Let me add my two cents about #0 and #2. I guess everybody had their secret stash of sh scripts to do #2 nicely, but MASON would benefit from tool like MEME ( http://www.aitia.hu/model_exploration_modul1, since Mr. Gulyas was too modest to mention it). Is MEME open source?
With #0 and large number of computationally inexpensive and homogeneous agents, MASON could offer new Schedule construct. Using ParallelSequence is too expensive: it is not economical to spawn a new Thread for each agent when execution of agent is sometimes order of magnitude cheaper than relevant operations of ParallelSequence. It would be nice to have method something like scheduleRepeatingCore, that would result in schedule creating as many worker threads as there are cores in system, each of worker threads would than take a subset of agents scheduled using scheduleRepeatingCore and step them sequentially.

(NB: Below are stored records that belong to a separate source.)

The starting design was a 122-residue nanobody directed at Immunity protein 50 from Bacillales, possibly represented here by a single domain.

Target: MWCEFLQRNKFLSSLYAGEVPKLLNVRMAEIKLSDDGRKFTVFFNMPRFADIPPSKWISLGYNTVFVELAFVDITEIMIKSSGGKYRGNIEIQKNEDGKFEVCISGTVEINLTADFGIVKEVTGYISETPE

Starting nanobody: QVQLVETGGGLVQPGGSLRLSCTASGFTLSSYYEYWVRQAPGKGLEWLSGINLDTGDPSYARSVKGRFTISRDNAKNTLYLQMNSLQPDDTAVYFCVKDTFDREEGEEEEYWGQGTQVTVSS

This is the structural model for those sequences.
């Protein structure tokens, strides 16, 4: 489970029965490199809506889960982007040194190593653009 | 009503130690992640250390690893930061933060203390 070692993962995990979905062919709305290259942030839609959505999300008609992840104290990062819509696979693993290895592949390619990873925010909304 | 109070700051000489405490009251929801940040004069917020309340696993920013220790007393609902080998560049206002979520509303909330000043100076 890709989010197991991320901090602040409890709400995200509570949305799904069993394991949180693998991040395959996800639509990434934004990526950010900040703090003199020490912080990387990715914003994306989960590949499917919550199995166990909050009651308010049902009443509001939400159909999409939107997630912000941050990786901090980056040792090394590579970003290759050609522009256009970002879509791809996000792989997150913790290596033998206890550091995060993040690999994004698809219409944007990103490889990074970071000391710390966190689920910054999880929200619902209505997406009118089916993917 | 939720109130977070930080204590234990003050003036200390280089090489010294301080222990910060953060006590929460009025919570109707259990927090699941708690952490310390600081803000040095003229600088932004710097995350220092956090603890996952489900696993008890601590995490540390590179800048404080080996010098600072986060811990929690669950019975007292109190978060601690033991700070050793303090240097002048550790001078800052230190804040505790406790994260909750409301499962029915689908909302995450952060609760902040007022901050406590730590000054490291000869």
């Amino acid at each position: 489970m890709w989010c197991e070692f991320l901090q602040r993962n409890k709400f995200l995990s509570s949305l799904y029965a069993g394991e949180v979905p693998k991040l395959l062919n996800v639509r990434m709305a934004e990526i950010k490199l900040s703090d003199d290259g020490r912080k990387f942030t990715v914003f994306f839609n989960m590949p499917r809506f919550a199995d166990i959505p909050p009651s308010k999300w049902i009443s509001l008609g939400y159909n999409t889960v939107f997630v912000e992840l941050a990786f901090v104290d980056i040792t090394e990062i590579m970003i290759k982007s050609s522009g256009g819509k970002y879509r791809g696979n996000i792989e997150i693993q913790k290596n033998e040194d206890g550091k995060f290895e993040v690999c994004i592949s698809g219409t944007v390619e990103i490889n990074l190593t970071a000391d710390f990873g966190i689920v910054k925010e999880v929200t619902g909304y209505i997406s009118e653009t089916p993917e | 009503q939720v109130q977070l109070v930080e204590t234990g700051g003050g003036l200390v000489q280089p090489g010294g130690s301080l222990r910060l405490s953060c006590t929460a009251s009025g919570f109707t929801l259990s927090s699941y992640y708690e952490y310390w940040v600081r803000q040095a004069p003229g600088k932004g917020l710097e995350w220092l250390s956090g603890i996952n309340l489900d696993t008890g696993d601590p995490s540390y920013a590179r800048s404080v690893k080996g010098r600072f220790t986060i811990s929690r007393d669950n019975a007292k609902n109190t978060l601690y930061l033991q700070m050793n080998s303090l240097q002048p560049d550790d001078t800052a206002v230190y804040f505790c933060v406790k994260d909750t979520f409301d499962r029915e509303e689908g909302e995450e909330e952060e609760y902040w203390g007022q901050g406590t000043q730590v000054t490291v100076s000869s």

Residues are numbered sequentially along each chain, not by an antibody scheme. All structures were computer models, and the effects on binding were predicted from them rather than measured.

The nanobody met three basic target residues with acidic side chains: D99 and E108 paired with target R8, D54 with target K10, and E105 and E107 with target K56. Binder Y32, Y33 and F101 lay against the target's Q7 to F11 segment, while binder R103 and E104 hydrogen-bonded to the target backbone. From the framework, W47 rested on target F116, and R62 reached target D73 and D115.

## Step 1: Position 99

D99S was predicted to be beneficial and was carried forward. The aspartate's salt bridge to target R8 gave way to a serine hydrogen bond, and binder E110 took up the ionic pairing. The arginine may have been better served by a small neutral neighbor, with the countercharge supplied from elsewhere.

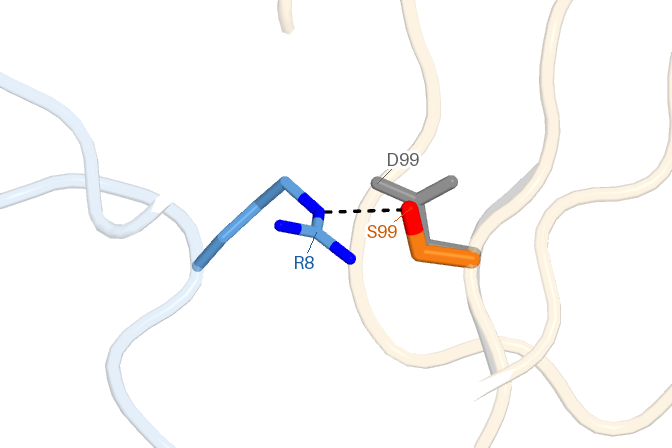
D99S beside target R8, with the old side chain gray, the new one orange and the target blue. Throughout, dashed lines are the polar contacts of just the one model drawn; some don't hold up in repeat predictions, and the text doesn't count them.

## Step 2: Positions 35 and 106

When proper care is taken, any activation scheme (sequential, random, Poisson) can be implemented. Or is there a better way to deal with simple agents?
There are three kinds of uses of parallelization here that I'd like
0 Parallelizing an experiment within a single machine.

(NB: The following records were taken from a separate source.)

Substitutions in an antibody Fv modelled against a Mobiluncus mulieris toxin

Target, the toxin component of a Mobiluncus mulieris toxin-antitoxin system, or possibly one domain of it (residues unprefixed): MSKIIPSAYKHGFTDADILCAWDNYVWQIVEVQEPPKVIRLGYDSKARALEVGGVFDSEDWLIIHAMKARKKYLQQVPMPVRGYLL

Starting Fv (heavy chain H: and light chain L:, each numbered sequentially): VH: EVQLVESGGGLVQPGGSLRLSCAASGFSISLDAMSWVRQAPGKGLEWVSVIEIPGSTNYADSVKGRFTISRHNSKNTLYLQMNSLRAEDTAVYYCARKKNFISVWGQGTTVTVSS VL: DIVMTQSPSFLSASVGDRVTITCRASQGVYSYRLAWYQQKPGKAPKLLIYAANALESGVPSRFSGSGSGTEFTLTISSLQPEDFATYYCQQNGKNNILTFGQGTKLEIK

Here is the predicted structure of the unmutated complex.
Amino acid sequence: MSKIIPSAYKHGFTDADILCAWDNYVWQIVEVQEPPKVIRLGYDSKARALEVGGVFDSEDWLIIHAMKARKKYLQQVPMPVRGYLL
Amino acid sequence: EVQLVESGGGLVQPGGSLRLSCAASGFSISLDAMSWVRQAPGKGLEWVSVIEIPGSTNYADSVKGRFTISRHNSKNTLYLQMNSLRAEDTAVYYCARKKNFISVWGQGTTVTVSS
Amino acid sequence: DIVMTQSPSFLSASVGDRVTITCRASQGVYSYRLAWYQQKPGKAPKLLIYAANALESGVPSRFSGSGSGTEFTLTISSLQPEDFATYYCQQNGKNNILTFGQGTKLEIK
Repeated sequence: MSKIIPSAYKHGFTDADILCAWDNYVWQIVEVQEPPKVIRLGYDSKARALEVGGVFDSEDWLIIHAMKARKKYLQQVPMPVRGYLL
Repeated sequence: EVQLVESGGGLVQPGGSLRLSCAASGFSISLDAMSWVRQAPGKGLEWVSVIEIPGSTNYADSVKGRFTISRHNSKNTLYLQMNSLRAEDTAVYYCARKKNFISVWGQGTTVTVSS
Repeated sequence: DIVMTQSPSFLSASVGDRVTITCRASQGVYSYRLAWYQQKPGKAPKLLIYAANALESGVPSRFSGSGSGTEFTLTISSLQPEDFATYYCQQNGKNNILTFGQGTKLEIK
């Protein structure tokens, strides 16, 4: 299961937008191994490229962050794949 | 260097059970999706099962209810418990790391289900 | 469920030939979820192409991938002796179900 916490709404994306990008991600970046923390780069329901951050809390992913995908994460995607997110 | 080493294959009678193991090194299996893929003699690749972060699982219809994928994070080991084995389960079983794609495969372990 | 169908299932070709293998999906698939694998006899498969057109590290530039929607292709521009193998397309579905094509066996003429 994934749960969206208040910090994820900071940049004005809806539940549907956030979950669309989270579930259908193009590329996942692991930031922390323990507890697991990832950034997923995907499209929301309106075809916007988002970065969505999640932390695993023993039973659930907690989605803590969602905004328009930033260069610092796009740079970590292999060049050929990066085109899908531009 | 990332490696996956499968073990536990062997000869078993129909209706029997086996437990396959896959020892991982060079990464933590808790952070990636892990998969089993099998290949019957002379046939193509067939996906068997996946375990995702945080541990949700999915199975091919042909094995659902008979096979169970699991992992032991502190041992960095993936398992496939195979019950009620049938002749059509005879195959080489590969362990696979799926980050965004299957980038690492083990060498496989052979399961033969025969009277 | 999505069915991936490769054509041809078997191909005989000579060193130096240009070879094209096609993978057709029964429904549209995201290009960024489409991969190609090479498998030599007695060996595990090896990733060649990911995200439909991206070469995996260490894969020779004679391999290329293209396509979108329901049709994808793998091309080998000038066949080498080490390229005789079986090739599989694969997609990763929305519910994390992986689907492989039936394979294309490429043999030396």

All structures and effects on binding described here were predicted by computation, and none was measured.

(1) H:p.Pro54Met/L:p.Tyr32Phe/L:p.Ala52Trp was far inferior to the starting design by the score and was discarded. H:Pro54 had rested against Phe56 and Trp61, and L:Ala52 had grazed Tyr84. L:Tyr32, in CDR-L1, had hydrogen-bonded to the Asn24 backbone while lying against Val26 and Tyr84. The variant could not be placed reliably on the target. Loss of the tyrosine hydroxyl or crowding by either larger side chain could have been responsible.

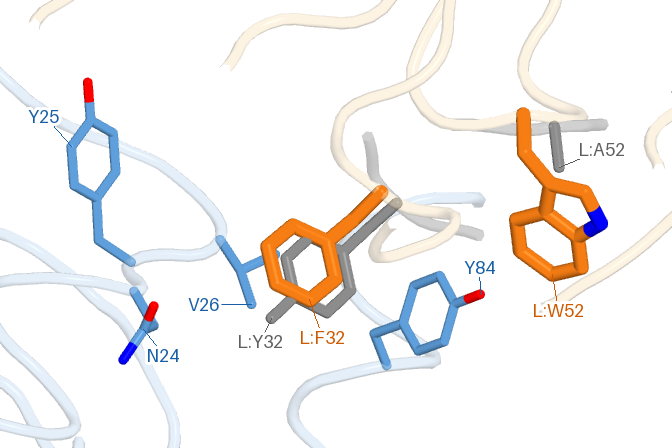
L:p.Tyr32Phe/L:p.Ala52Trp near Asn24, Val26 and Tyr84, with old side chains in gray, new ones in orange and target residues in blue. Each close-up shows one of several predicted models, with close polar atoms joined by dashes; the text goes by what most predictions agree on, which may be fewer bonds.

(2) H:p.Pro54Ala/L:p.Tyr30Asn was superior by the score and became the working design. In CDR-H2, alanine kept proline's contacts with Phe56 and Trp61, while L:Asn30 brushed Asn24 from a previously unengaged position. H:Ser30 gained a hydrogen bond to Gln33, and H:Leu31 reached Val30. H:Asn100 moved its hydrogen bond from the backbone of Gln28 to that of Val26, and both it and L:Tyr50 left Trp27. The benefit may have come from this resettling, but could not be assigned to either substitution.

1. Parallelizing a single experiment by spreading it across multiple
machines that work together. This commonly involves one or both of
the following tasks.
1.a Distribute the *space* of the world across multiple machines
because it's so big in memory
1.b Distribute the *agents* of the world because their
computational cost is too large
2. Using multiple machines to do multiple experiments, one experiment
#0 is trivial.
For #2, shell scripts and rsh do just fine for us; indeed use of PVM/
MPI etc., is just way too heavyweight, particularly since Java and
MPI don't play well together still. #2 is also very cleanly done on
grid computing solutions. If anyone's interested, there's a company
in my area (Parabon) which negotiates to borrow excess cycles on
organizations' PCs and then sells this time with a Java-only piece of
grid computing software. For a large NASA project they've adapted my
ECJ code to this system and I'm sure would be interested in tasks you
might have in MASON. Give 'em a call ( parabon.com).
For #1, I'm very interested in knowing how people are adapting MASON
(or RePast) to distribute their experiment. Do you have 1.a as a
need? 1.b? How are you going about hacking MASON etc. to do it?
The reason I ask is that one of our grants may push us to look into
creating a version of MASON which does #1 cleanly. Note that MASON
was specifically designed for #2, and indeed *good*, efficient
architectures are very different between #1 designs and #2 designs.
So we're going to have to think about what kinds new data structures
will we need. Probably at least we'll need a distributed schedule
sync device, a way for agents to migrate, and several mechanisms for
distributing space. It's a lot of overhead.
I'm interested that some have mentioned RePast. RePast etc. weren't
designed for #1 *or* #2. I know people have been hacking
distribution onto RePast, and am interested in how they overcame the
issue of the schedule containing single-machine Java events (repaints
etc.). It might help inform us when we get to working on this.